RECORDS FOR THE TASK

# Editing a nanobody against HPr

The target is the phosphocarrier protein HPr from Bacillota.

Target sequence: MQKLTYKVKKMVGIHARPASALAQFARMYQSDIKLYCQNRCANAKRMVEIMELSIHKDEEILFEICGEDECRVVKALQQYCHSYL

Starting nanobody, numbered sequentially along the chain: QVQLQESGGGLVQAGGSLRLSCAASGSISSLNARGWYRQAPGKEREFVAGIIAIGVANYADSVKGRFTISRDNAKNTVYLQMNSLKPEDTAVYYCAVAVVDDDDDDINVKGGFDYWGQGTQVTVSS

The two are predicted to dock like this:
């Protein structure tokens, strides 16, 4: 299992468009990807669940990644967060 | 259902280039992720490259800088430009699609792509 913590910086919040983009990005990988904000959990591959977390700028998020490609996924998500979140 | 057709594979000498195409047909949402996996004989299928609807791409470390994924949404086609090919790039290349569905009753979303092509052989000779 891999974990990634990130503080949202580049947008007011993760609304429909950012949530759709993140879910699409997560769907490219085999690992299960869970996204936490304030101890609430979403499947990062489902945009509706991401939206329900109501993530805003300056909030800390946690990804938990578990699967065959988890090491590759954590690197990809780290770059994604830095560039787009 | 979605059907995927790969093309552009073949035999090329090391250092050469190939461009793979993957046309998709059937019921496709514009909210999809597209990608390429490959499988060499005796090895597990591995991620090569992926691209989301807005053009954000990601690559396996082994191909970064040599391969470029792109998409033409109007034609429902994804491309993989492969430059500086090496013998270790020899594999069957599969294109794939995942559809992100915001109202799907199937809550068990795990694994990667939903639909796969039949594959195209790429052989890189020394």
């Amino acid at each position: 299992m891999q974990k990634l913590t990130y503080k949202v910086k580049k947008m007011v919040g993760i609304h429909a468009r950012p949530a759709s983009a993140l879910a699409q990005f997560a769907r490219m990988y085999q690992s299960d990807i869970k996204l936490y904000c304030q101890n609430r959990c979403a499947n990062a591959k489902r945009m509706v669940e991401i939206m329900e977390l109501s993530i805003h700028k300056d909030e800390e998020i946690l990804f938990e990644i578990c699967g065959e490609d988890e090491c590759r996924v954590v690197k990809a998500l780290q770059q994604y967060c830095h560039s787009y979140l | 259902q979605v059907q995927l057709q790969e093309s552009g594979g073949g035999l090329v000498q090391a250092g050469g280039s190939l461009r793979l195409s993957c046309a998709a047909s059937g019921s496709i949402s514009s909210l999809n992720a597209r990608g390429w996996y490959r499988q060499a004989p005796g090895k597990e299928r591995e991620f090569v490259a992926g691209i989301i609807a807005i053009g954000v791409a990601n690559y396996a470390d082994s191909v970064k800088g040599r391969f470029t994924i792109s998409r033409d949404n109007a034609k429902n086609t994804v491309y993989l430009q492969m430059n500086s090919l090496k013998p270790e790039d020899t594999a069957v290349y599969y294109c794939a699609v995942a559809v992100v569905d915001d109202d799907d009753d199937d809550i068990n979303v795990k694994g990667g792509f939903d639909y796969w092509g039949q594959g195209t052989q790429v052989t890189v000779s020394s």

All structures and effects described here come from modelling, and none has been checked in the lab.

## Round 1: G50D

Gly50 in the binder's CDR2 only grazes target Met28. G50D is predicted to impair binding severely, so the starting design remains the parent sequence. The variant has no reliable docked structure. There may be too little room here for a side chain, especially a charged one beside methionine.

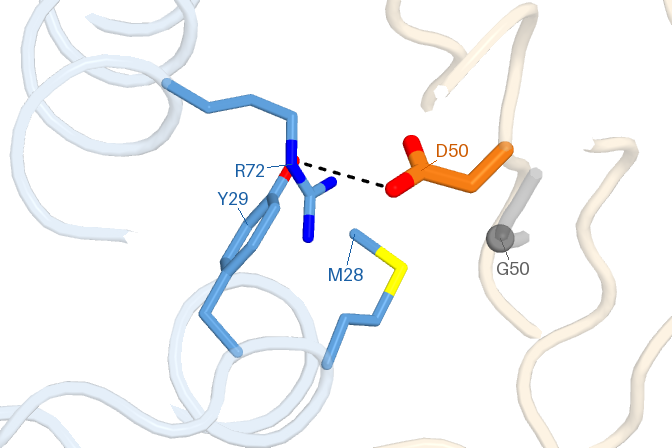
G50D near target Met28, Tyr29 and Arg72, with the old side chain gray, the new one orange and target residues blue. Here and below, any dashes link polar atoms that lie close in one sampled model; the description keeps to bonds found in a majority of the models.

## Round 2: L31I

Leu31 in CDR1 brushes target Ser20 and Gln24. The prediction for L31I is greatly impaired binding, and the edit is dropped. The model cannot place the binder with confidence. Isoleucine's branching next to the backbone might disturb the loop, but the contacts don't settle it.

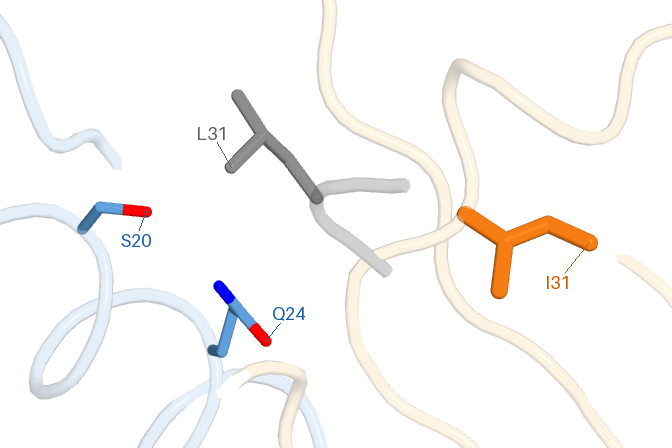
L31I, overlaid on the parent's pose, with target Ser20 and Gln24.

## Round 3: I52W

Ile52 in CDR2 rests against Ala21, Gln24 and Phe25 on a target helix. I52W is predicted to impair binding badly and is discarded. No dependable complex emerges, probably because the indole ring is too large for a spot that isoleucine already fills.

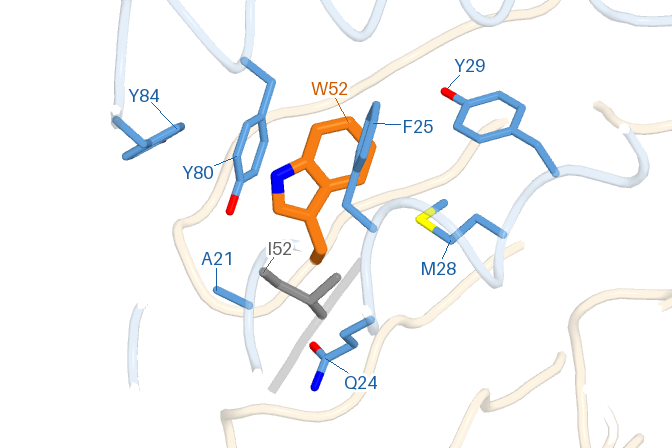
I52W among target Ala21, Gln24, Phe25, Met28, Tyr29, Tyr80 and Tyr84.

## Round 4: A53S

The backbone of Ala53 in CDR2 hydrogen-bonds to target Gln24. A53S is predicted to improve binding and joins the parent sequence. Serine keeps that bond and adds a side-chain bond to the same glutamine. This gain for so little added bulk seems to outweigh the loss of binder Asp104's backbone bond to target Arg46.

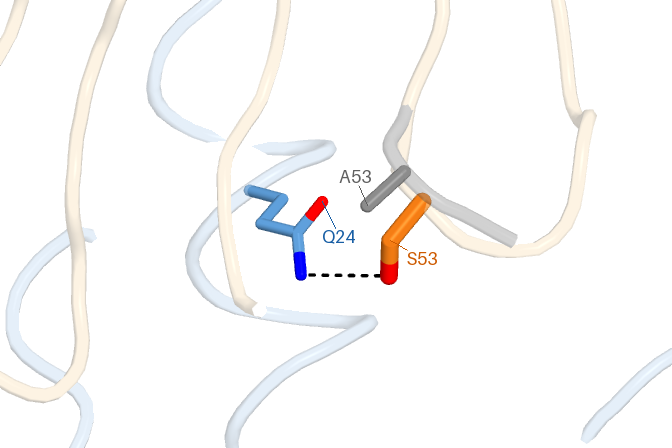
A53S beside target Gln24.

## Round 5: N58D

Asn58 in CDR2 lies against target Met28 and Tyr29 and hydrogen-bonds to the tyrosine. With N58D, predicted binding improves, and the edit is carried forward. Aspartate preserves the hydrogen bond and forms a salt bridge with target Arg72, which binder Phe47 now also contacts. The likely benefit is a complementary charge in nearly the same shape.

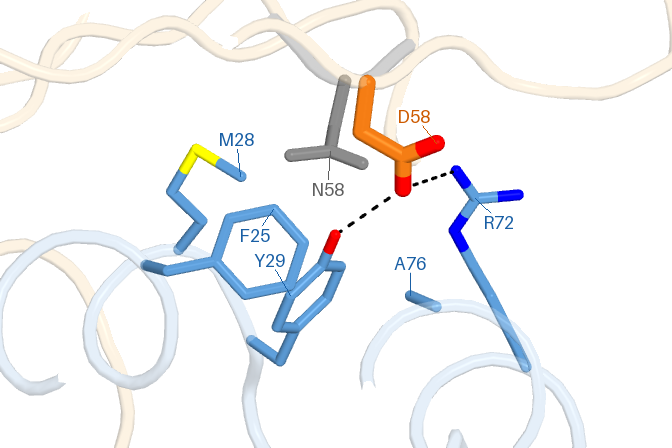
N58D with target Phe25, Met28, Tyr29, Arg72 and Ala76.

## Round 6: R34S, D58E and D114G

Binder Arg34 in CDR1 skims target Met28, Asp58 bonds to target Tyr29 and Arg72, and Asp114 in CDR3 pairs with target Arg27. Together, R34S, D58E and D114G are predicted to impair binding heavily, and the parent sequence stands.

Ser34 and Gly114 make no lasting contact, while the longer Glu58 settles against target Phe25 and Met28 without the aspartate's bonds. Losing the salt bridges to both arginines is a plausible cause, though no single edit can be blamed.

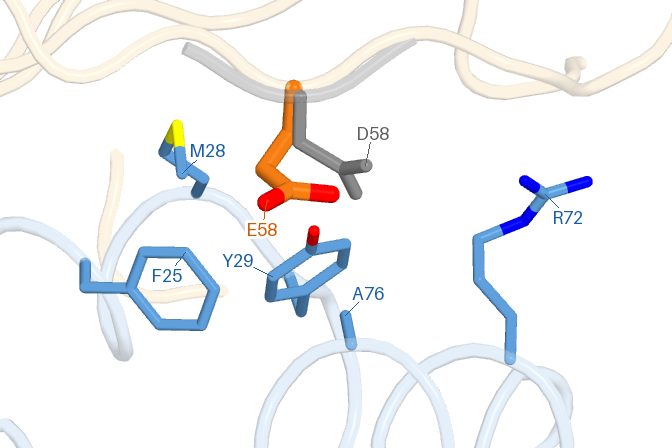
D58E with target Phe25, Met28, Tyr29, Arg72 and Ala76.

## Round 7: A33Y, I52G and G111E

WHAT YOU HAVE TO DO
Every line above goes into the copy unchanged; the pictures do not.

EXERCISE RESPONSE
# Editing a nanobody against HPr

The target is the phosphocarrier protein HPr from Bacillota.

Target sequence: MQKLTYKVKKMVGIHARPASALAQFARMYQSDIKLYCQNRCANAKRMVEIMELSIHKDEEILFEICGEDECRVVKALQQYCHSYL

Starting nanobody, numbered sequentially along the chain: QVQLQESGGGLVQAGGSLRLSCAASGSISSLNARGWYRQAPGKEREFVAGIIAIGVANYADSVKGRFTISRDNAKNTVYLQMNSLKPEDTAVYYCAVAVVDDDDDDINVKGGFDYWGQGTQVTVSS

The two are predicted to dock like this:
């Protein structure tokens, strides 16, 4: 299992468009990807669940990644967060 | 259902280039992720490259800088430009699609792509 913590910086919040983009990005990988904000959990591959977390700028998020490609996924998500979140 | 057709594979000498195409047909949402996996004989299928609807791409470390994924949404086609090919790039290349569905009753979303092509052989000779 891999974990990634990130503080949202580049947008007011993760609304429909950012949530759709993140879910699409997560769907490219085999690992299960869970996204936490304030101890609430979403499947990062489902945009509706991401939206329900109501993530805003300056909030800390946690990804938990578990699967065959988890090491590759954590690197990809780290770059994604830095560039787009 | 979605059907995927790969093309552009073949035999090329090391250092050469190939461009793979993957046309998709059937019921496709514009909210999809597209990608390429490959499988060499005796090895597990591995991620090569992926691209989301807005053009954000990601690559396996082994191909970064040599391969470029792109998409033409109007034609429902994804491309993989492969430059500086090496013998270790020899594999069957599969294109794939995942559809992100915001109202799907199937809550068990795990694994990667939903639909796969039949594959195209790429052989890189020394």
């Amino acid at each position: 299992m891999q974990k990634l913590t990130y503080k949202v910086k580049k947008m007011v919040g993760i609304h429909a468009r950012p949530a759709s983009a993140l879910a699409q990005f997560a769907r490219m990988y085999q690992s299960d990807i869970k996204l936490y904000c304030q101890n609430r959990c979403a499947n990062a591959k489902r945009m509706v669940e991401i939206m329900e977390l109501s993530i805003h700028k300056d909030e800390e998020i946690l990804f938990e990644i578990c699967g065959e490609d988890e090491c590759r996924v954590v690197k990809a998500l780290q770059q994604y967060c830095h560039s787009y979140l | 259902q979605v059907q995927l057709q790969e093309s552009g594979g073949g035999l090329v000498q090391a250092g050469g280039s190939l461009r793979l195409s993957c046309a998709a047909s059937g019921s496709i949402s514009s909210l999809n992720a597209r990608g390429w996996y490959r499988q060499a004989p005796g090895k597990e299928r591995e991620f090569v490259a992926g691209i989301i609807a807005i053009g954000v791409a990601n690559y396996a470390d082994s191909v970064k800088g040599r391969f470029t994924i792109s998409r033409d949404n109007a034609k429902n086609t994804v491309y993989l430009q492969m430059n500086s090919l090496k013998p270790e790039d020899t594999a069957v290349y599969y294109c794939a699609v995942a559809v992100v569905d915001d109202d799907d009753d199937d809550i068990n979303v795990k694994g990667g792509f939903d639909y796969w092509g039949q594959g195209t052989q790429v052989t890189v000779s020394s």

All structures and effects described here come from modelling, and none has been checked in the lab.

## Round 1: G50D

Gly50 in the binder's CDR2 only grazes target Met28. G50D is predicted to impair binding severely, so the starting design remains the parent sequence. The variant has no reliable docked structure. There may be too little room here for a side chain, especially a charged one beside methionine.

G50D near target Met28, Tyr29 and Arg72, with the old side chain gray, the new one orange and target residues blue. Here and below, any dashes link polar atoms that lie close in one sampled model; the description keeps to bonds found in a majority of the models.

## Round 2: L31I

Leu31 in CDR1 brushes target Ser20 and Gln24. The prediction for L31I is greatly impaired binding, and the edit is dropped. The model cannot place the binder with confidence. Isoleucine's branching next to the backbone might disturb the loop, but the contacts don't settle it.

L31I, overlaid on the parent's pose, with target Ser20 and Gln24.

## Round 3: I52W

Ile52 in CDR2 rests against Ala21, Gln24 and Phe25 on a target helix. I52W is predicted to impair binding badly and is discarded. No dependable complex emerges, probably because the indole ring is too large for a spot that isoleucine already fills.

I52W among target Ala21, Gln24, Phe25, Met28, Tyr29, Tyr80 and Tyr84.

## Round 4: A53S

The backbone of Ala53 in CDR2 hydrogen-bonds to target Gln24. A53S is predicted to improve binding and joins the parent sequence. Serine keeps that bond and adds a side-chain bond to the same glutamine. This gain for so little added bulk seems to outweigh the loss of binder Asp104's backbone bond to target Arg46.

A53S beside target Gln24.

## Round 5: N58D

Asn58 in CDR2 lies against target Met28 and Tyr29 and hydrogen-bonds to the tyrosine. With N58D, predicted binding improves, and the edit is carried forward. Aspartate preserves the hydrogen bond and forms a salt bridge with target Arg72, which binder Phe47 now also contacts. The likely benefit is a complementary charge in nearly the same shape.

N58D with target Phe25, Met28, Tyr29, Arg72 and Ala76.

## Round 6: R34S, D58E and D114G

Binder Arg34 in CDR1 skims target Met28, Asp58 bonds to target Tyr29 and Arg72, and Asp114 in CDR3 pairs with target Arg27. Together, R34S, D58E and D114G are predicted to impair binding heavily, and the parent sequence stands.

Ser34 and Gly114 make no lasting contact, while the longer Glu58 settles against target Phe25 and Met28 without the aspartate's bonds. Losing the salt bridges to both arginines is a plausible cause, though no single edit can be blamed.

D58E with target Phe25, Met28, Tyr29, Arg72 and Ala76.

## Round 7: A33Y, I52G and G111E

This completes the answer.